CARE FOR REALITY is focused less on practical instructions than reflexive values: How do we make product decisions that add meaning to, rather than outright replace, the beauty of reality? I propose four guiding principles: uplift humans, prioritize the real, minimize sensing, support easy & powerful control by the wearer.

First content page of capstone paper, titled "Care for Reality: Ethical design for public AR experiences." A quote about AR from Apple CEO Tim Cook is visible in the introduction.

Elevate AR

An elevator button panel is an unexpected physical UI input, but AR narratives can take surprising and visceral forms.

I led a grant-funded, cross-disciplinary team of undergraduate and graduate students in a multifaceted exploration of AR storytelling using Apple’s ARKit.

As project lead, I coordinated the efforts of separate teams focused on narrative, design, and engineering considerations. I used the project as an opportunity to pursue my own PIT questions about the ethics of care for hospitable design of AR experiences intended for public spaces.

The final outcomes for the project included an iOS prototype and a public showcase.
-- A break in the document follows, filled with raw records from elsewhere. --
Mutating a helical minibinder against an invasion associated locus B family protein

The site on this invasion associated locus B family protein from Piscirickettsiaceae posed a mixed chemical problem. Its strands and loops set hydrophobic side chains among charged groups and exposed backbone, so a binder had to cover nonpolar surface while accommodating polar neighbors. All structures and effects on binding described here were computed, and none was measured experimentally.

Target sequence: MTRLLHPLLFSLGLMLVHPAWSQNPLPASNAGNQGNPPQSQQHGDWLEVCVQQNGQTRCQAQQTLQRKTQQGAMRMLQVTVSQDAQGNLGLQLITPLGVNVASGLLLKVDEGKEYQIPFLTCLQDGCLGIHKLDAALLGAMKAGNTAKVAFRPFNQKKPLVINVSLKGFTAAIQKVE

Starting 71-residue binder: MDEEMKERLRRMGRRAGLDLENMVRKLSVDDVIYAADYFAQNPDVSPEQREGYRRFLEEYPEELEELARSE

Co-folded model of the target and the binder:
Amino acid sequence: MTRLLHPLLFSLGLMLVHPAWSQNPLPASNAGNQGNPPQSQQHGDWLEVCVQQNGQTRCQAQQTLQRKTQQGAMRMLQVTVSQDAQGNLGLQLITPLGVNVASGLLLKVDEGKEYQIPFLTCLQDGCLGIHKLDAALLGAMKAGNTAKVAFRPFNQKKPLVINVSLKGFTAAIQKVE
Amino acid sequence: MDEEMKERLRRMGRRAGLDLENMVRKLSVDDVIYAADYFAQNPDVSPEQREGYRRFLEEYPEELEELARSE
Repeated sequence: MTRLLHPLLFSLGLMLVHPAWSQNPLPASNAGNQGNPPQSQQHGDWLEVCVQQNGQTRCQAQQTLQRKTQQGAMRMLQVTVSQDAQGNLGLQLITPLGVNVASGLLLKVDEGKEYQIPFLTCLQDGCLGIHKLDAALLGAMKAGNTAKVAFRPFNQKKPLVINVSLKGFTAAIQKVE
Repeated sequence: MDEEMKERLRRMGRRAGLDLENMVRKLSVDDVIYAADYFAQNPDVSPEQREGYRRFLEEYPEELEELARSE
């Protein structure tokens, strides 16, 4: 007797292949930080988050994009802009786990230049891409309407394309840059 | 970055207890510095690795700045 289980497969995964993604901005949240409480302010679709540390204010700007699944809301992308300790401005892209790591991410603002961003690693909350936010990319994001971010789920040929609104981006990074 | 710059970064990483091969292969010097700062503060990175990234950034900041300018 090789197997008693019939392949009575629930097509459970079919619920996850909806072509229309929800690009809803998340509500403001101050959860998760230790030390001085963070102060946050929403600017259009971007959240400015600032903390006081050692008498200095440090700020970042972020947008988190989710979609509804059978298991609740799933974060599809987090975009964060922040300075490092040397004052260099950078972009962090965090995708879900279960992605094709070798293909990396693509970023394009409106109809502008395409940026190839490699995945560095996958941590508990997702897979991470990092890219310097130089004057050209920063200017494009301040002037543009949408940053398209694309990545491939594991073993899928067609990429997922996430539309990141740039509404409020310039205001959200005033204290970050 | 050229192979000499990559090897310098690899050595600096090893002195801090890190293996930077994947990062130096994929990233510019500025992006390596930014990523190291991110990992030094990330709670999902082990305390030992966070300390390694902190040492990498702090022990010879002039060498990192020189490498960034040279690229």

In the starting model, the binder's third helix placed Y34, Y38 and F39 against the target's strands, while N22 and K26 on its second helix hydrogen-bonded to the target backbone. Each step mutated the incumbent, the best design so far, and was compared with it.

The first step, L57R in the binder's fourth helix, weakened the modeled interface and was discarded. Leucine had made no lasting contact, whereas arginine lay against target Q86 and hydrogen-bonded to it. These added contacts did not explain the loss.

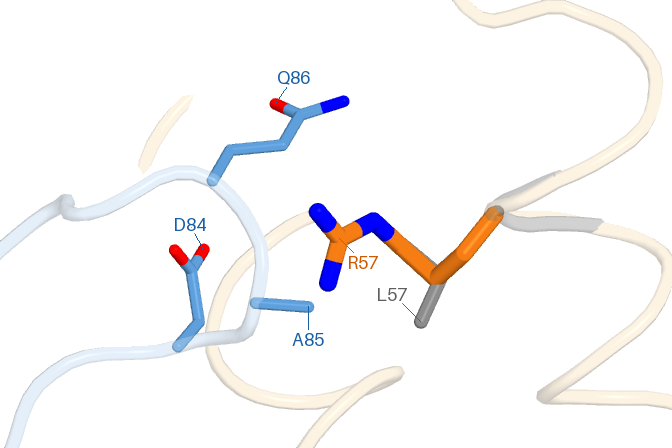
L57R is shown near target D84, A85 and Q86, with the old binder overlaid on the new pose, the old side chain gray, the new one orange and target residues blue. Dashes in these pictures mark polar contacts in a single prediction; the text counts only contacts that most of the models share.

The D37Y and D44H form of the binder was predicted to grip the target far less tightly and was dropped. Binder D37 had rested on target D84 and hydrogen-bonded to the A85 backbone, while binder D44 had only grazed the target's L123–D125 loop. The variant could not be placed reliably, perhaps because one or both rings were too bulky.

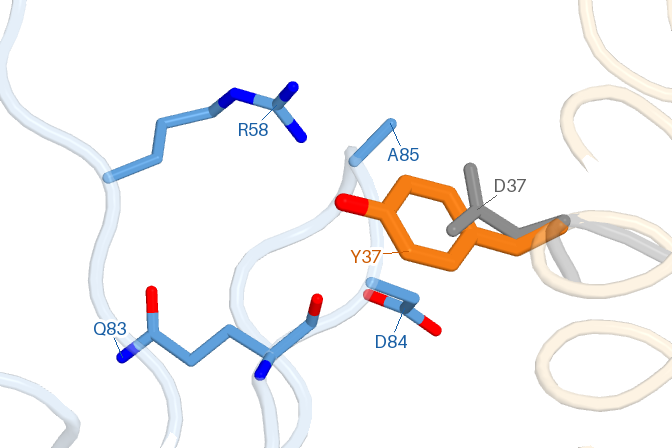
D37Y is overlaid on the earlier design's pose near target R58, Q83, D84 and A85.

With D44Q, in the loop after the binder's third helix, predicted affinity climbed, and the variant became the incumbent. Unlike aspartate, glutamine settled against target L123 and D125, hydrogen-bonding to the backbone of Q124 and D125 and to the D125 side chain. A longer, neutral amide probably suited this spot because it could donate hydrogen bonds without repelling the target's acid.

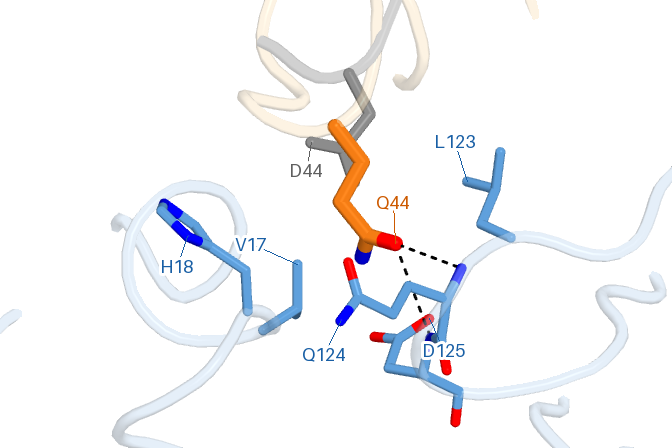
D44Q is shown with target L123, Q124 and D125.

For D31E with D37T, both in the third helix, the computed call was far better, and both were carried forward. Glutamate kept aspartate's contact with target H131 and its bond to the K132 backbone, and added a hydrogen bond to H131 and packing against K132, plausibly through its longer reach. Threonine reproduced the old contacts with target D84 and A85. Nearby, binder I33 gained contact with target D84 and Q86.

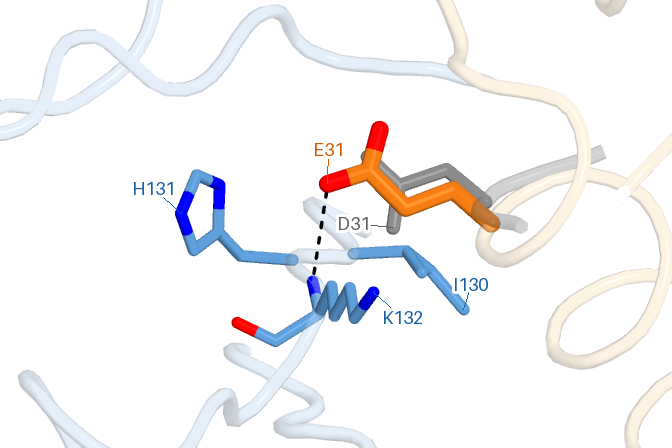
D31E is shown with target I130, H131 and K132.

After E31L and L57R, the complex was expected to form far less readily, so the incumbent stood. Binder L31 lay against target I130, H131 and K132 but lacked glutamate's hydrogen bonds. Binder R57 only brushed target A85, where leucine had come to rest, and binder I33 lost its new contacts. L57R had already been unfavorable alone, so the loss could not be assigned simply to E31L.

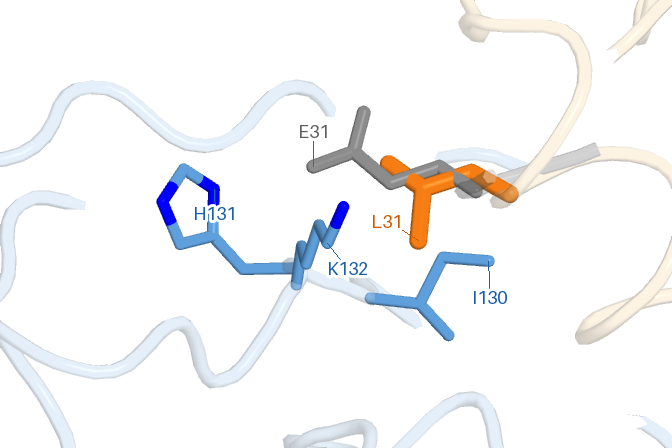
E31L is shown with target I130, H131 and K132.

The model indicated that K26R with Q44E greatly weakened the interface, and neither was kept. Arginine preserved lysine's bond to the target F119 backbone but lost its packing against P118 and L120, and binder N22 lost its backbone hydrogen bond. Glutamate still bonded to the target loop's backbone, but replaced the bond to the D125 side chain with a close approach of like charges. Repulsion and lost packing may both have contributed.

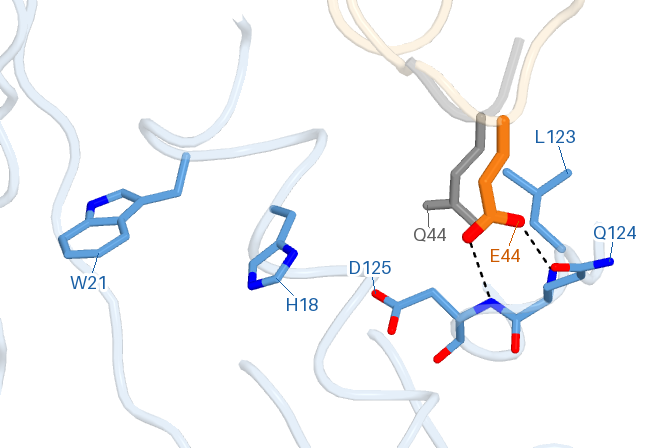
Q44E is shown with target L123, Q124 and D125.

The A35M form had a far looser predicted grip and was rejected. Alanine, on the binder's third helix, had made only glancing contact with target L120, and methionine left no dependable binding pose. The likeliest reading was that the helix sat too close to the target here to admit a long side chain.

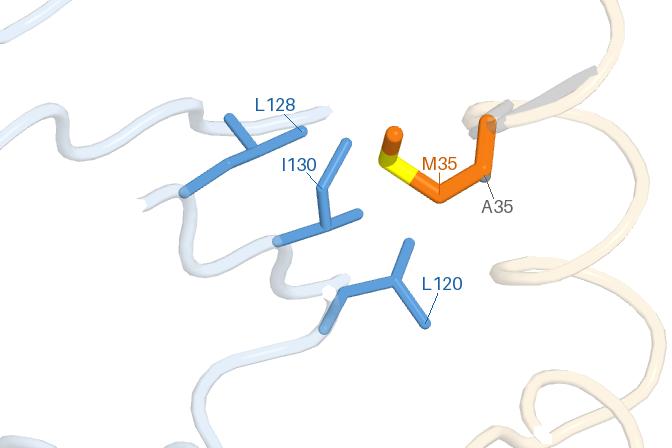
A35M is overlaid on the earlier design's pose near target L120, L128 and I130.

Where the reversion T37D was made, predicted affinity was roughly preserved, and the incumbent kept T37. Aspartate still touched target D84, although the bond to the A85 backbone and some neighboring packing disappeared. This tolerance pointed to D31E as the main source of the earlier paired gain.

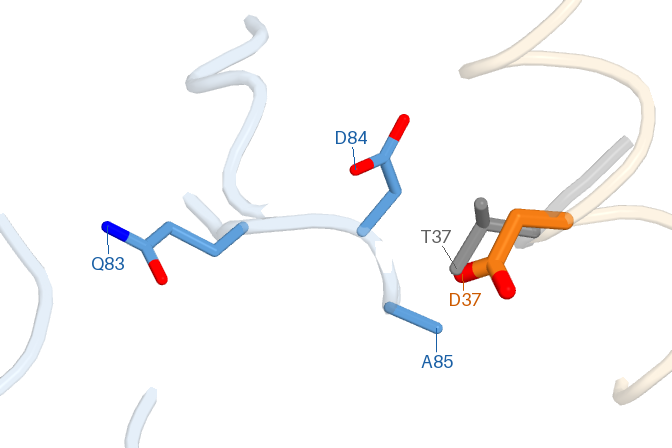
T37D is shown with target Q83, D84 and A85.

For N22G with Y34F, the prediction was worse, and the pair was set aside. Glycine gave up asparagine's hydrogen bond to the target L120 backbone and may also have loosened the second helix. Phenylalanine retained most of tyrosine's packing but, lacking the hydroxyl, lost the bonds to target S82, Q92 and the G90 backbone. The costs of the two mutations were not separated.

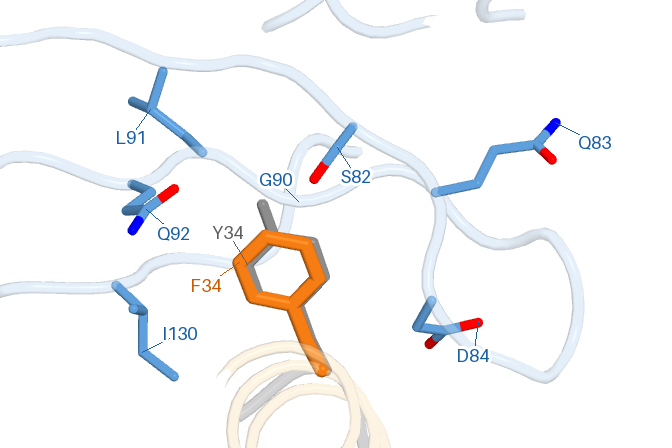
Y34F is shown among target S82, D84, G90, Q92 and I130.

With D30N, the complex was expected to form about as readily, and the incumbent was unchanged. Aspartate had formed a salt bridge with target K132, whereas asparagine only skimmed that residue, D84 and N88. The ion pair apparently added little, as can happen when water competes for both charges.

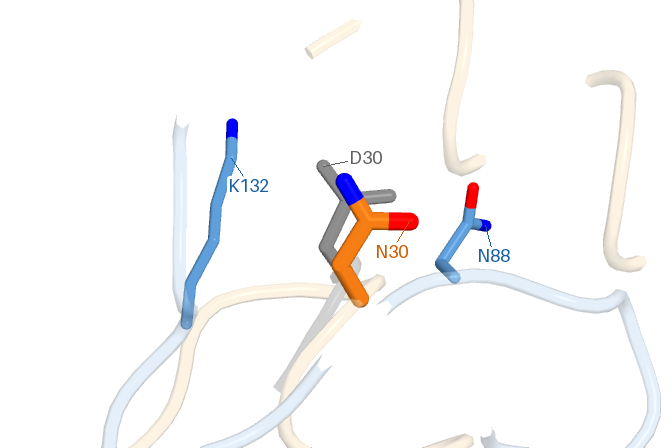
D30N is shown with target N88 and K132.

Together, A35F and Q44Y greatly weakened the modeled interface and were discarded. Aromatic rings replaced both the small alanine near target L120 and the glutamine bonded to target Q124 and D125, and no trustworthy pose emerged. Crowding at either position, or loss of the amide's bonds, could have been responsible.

A platform for AR storytelling

Welcome to ÆGIS

Welcome to ÆGIS outlines a sample experience demonstrating the narrative potential of the Elevate AR platform and showcasing a practical product implementation of the theoretical “Care for Reality” guidelines proposed in my capstone.

An Elevate AR narrative

The player takes on the role of a courier, newly hired at the corporate headquarters of the powerful and mysterious ÆGIS. By using an elevator panel to physically travel the floors of a public building, the player likewise “visits” different departments of ÆGIS, making alliances — and enemies — along the way.

Implementation

An episodic audio drama unfolds through conversations “overheard” on various floors; an inventory of documents and messages can be collected and viewed in companion iOS app. The elevator also displays an AR “window” fixed to the elevator wall, from which the player receives two sources of dynamic feedback:

  1. A world-scale cityscape reflects vertical travel, but also demonstrates the effect of player choices as the world becomes more hopeful or dystopian.

  2. An animated bird visits the window, building a nest from materials it finds in the city. The bird’s well-being is affected by the player decisions, and bits of foraged nest-making materials also lend to narrative and world-building.

Lyric Peate
Lead UX/UI Analyst at NAU (reporting to me)

“Jason lives his life with a magnifying glass in hand; his attention to detail and ability to weave it into the big picture is what makes him a curator of consistently rich and heartfelt experiences.”

Photo of Lyric Peate: a smiling young woman in a bright tee shirt and grey cardigan; curled red hair is piled atop her head.